For the majority of women, menopause marks the end of menstruation and fertility. This condition occurs during middle-age, but there are cases of women experiencing the signs of menopause in their 20’s and 30’s.
Statistics from the American Pregnancy Association state premature menopause, or premature ovarian failure, occurs in one in 100 women between the ages of 31 and 40. The statistics are much lower for women aged 20 to 30, with only one in 100 experiencing symptoms of premature menopause.
The condition can be managed by your healthcare provider to prevent the onset of premature menopause. However, Menopause is something that all women have to deal with eventually. The symptoms of the condition may be subtle. You may not even immediately realize you are living with perimenopause.
If you have missed your period for more than 3 months, and you are not showing signs of pregnancy, visit your doctor for a menopause diagnosis. Menopause is diagnosed using a physical exam, as well as a blood test to determine estradiol levels.
If you are experiencing any of the symptoms below, make an appointment for a consultation with your medical professional.
1. Hot Flushes
A common symptom felt in the initial stages of menopause; hot flushes signal the change in your hormonal system. Levels of estrogen fluctuate wildly during the onset of menopause. A hot flush usually affects the face or upper body. You may experience sudden waves of heat and lightheadedness, creating red blotches on the cheeks, upper arms, and chest.
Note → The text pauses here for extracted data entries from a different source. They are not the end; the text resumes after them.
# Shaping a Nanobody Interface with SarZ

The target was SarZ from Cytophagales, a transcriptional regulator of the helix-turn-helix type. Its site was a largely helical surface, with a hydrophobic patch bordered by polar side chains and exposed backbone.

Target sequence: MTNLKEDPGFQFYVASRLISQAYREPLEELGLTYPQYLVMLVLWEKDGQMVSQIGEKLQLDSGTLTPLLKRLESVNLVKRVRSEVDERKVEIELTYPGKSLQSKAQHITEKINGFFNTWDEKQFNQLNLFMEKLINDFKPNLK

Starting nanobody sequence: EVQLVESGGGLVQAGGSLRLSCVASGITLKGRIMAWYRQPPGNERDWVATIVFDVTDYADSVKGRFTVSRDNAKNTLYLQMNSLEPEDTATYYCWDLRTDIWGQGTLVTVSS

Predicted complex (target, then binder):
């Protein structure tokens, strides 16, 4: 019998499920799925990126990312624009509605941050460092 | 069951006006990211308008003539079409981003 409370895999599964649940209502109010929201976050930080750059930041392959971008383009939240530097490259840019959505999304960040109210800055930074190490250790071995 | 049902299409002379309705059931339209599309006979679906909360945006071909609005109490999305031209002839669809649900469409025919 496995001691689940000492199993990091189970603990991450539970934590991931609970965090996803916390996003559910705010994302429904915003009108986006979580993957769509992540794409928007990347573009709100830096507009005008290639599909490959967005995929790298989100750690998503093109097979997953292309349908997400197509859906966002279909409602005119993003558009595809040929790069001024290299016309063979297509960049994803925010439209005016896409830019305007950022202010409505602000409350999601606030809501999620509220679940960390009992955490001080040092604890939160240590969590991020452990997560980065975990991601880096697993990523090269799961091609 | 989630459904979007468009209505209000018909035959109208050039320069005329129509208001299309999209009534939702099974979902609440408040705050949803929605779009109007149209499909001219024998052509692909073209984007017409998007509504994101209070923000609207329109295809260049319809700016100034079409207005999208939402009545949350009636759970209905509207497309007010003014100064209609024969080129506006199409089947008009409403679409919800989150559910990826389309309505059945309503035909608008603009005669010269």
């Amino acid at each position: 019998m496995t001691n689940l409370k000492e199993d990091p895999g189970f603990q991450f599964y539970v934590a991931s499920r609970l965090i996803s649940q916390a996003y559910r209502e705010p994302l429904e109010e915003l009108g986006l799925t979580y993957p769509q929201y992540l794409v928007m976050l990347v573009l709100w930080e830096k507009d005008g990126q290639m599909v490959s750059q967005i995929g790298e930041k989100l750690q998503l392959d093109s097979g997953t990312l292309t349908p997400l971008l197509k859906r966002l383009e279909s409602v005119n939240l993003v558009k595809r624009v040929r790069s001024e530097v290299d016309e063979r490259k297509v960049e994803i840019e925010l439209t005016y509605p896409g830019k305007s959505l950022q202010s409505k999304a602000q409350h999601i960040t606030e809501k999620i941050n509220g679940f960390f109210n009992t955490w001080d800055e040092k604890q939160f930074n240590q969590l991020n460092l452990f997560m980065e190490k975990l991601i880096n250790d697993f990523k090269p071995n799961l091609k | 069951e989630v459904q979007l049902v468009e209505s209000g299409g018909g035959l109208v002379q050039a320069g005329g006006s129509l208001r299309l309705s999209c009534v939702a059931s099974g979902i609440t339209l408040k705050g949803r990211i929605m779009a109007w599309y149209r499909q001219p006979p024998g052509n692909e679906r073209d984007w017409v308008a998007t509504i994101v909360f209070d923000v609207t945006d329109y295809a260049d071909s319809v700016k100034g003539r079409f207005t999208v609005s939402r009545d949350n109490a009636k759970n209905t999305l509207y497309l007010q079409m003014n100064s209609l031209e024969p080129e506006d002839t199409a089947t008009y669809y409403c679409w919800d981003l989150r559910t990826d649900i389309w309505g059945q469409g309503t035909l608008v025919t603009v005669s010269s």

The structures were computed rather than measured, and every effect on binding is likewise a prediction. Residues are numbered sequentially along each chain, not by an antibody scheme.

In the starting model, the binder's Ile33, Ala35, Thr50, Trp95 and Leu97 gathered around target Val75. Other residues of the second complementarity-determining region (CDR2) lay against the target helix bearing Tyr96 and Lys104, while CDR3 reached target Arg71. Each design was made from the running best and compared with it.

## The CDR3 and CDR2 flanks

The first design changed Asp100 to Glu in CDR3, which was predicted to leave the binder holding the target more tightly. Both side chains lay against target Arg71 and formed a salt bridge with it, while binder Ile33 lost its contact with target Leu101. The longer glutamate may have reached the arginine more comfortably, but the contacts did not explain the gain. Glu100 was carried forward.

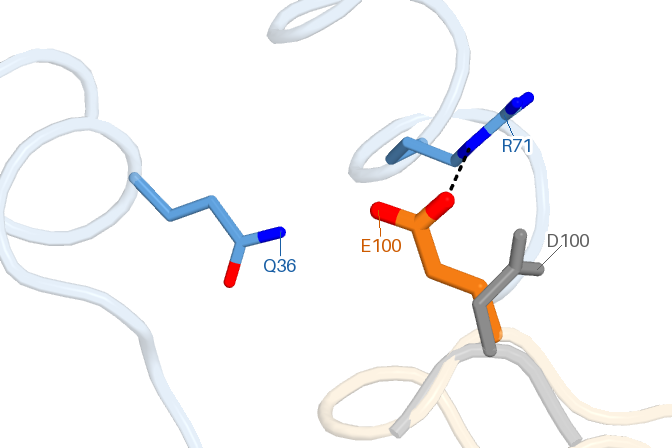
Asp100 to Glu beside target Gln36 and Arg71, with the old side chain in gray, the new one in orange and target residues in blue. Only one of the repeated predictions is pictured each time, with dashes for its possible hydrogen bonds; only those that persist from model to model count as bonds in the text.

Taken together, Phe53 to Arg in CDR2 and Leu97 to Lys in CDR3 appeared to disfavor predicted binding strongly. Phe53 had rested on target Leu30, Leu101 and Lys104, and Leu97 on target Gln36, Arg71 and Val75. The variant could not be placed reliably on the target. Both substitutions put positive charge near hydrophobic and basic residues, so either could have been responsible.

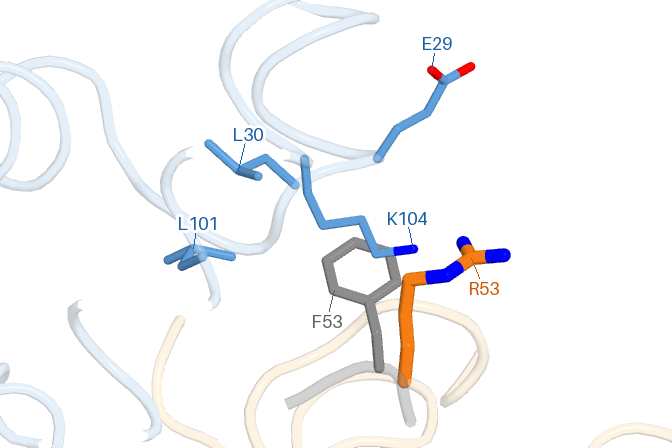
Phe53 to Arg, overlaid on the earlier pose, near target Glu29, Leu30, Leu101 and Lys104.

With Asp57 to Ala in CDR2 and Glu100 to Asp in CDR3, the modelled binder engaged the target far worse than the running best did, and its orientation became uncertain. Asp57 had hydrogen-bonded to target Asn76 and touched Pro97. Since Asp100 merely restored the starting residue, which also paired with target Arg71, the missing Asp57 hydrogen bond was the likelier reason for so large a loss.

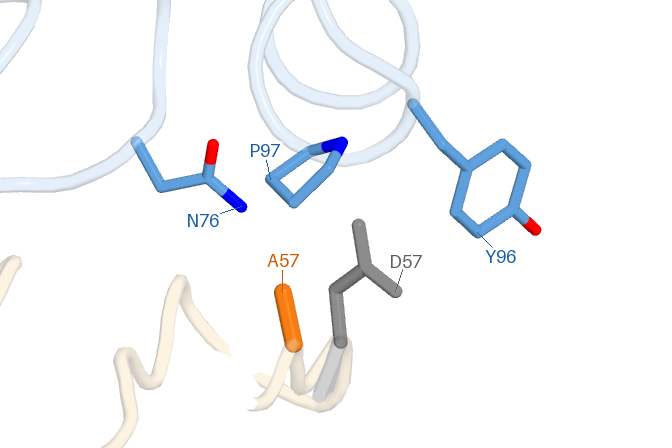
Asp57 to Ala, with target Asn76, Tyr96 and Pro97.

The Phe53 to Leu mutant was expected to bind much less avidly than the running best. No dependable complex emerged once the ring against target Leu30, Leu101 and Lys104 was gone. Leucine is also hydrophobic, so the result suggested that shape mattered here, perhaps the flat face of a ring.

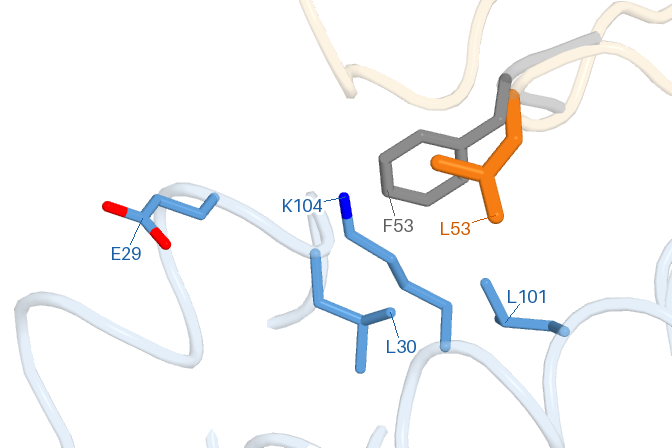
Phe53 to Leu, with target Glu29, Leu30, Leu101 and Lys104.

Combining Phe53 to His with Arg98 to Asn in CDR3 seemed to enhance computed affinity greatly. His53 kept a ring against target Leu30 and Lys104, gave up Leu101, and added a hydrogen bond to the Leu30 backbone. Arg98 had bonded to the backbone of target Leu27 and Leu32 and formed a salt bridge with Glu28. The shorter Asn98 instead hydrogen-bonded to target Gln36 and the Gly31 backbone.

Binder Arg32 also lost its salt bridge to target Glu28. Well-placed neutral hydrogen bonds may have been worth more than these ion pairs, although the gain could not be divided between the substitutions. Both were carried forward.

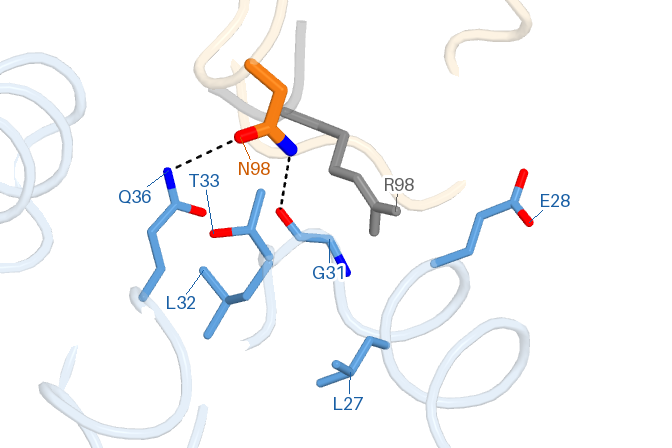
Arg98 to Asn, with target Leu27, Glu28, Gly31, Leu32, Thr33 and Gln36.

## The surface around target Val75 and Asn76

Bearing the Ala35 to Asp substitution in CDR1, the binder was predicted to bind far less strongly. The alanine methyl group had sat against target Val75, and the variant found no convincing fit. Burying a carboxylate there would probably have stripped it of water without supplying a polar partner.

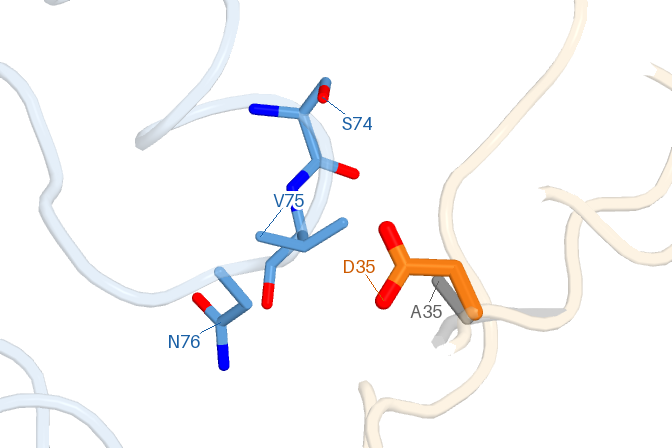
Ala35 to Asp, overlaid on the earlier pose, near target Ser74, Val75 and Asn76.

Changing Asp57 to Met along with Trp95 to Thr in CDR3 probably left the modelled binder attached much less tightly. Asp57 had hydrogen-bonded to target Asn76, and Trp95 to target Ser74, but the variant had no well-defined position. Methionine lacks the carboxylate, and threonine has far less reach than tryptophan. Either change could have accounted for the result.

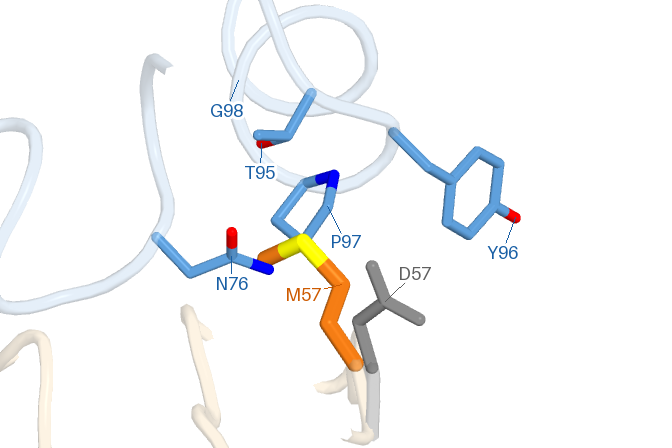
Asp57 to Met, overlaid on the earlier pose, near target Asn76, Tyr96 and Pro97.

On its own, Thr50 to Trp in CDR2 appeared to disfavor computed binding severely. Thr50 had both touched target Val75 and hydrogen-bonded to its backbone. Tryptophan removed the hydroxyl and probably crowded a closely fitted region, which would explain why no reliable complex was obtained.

Heavy sweating is also another sign of a hot flush. You may find that you wake up in the middle of the night drenched in sweat. The condition interferes with quality of sleep, and pre-menopausal women may complain about being tired all of the time due to a lack of sufficient rest. Your partner will notice that your body feels overly warm as you sleep, radiating intense biological heat and making it challenging to sleep next to you.
During a hot flush, it’s possible to experience a bout of anxiety along with it. To mitigate the effects of a hot flush, speak to your physician about medication to treat the symptom. Low-dose oral contraceptives and menopausal hormone therapy (MHT) might reduce their intensity.